I recently wrote NanoFilt, a script for filtering and trimming of Oxford Nanopore sequencing data. The script reads from stdin, performs trimming and sends output to stdout. As such it can easily get integrated into your pipeline using pipes. All parameters are optional, so the reads are left unchanged when no flags are set.
Filtering can be done based on the minimal average quality of the read or on the minimal read length. After filtering the read can get cropped from the beginning or from the end for a specified number of bases.
The Python script can be installed with pip:
pip install nanofilt
The script is written for Python3, but might as well work for Python2.7 although I haven’t tested that.

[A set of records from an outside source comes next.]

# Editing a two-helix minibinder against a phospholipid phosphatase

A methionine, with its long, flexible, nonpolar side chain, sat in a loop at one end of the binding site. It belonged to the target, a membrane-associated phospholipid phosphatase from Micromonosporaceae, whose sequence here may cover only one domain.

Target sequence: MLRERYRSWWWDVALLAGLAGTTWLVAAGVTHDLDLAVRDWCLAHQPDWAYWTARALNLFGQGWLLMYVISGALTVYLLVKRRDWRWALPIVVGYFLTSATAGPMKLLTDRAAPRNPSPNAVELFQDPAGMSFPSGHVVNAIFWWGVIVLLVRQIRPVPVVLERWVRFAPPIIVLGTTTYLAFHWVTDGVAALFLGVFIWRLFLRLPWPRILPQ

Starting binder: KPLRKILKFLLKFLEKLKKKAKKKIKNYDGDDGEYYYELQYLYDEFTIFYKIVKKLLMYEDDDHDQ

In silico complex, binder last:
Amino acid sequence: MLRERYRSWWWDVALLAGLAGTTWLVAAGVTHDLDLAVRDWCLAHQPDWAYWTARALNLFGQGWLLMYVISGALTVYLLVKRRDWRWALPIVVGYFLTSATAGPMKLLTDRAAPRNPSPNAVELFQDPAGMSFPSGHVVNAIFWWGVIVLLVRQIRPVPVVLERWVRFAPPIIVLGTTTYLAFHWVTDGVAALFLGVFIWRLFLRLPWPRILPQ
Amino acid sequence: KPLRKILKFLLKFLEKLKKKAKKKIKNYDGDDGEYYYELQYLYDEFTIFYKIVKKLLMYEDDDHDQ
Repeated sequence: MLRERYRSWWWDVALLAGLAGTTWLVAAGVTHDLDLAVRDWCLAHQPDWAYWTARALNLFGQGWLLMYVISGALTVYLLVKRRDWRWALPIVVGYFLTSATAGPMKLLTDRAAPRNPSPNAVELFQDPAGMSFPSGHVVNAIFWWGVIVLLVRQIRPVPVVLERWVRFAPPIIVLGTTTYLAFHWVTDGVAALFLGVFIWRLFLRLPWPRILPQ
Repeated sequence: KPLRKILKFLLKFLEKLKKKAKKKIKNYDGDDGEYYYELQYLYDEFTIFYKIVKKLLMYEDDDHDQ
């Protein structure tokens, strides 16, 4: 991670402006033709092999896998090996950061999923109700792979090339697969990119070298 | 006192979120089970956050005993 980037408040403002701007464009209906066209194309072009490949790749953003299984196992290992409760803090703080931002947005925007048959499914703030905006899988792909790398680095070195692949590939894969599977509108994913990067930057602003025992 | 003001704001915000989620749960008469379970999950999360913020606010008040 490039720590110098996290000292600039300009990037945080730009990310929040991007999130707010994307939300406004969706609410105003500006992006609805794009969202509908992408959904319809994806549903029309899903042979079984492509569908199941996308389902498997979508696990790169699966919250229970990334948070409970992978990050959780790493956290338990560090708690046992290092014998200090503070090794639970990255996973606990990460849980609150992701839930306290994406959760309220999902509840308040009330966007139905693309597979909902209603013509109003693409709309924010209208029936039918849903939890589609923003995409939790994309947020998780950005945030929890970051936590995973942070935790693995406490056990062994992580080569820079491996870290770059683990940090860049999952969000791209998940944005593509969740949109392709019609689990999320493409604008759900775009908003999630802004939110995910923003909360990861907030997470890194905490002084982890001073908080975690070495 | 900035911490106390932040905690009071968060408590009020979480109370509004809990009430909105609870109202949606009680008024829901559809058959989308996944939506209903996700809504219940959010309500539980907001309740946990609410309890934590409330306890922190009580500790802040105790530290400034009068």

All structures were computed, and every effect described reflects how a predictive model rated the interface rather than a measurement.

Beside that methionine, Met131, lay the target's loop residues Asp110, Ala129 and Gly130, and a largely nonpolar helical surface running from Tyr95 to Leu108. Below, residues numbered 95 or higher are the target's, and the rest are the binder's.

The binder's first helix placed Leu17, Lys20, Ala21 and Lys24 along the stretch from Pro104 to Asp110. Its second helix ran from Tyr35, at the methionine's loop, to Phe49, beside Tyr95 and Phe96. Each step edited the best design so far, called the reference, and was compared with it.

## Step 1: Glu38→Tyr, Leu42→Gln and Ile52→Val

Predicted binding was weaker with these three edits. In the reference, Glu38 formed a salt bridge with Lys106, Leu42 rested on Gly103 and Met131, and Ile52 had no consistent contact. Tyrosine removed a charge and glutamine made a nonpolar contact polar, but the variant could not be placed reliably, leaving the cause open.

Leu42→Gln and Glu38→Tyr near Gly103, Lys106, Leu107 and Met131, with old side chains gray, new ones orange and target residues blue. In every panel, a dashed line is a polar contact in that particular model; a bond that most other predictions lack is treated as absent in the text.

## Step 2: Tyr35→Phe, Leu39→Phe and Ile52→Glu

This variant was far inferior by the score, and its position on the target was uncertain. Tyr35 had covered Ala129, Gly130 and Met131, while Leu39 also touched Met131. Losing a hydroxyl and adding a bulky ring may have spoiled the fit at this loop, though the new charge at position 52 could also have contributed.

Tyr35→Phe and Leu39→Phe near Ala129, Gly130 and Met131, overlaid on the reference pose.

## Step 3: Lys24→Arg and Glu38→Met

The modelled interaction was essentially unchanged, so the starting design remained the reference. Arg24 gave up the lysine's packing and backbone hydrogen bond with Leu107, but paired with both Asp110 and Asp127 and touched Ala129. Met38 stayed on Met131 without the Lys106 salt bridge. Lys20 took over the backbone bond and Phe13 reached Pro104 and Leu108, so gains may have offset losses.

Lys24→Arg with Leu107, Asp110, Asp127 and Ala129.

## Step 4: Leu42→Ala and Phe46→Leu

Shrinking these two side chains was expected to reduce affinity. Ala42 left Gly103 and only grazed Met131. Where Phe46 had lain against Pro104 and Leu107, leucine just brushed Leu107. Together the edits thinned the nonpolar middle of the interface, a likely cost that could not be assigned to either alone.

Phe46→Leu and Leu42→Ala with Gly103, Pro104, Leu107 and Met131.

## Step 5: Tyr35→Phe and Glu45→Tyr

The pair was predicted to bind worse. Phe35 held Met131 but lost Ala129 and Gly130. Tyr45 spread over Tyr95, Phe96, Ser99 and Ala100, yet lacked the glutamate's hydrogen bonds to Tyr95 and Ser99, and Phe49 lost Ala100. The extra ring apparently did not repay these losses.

NanoFilt [-h] [-q QUALITY] [-l LENGTH] [--headcrop HEADCROP] [--tailcrop TAILCROP] optional arguments: -h, --help show this help message and exit -q, --quality QUALITY Filter on a minimum average read quality score -l, --length LENGTH Filter on a minimum read length --headcrop HEADCROP Trim n nucleotides from start of read --tailcrop TAILCROP Trim n nucleotides from end of read
zcat reads.fastq.gz | NanoFilt -q 10 -l 500 --headcrop 50 | bwa mem -t 48 -x ont2d genome.fa - | samtools sort -O BAM -@24 -o alignment.bam - zcat reads.fastq.gz | NanoFilt -q 12 --headcrop 75 | gzip > trimmed-reads.fastq.gz
My plots in a previous post suggested that trimming about 50 nucleotides from the beginning of a read can be beneficial since those show a biased content of nucleotide distribution and a substantially lower quality.
The plot below (from my NanoPlot gallery) shows the correlation between average read basecall quality and the edit distance to the reference genome scaled by read length (or the percent identity). This result suggests that reads with an average quality score below 13-15 have a striking lower percent identity. It may be important to remove those, depending on your application.
As always, I welcome all suggestions, feedback and feature requests!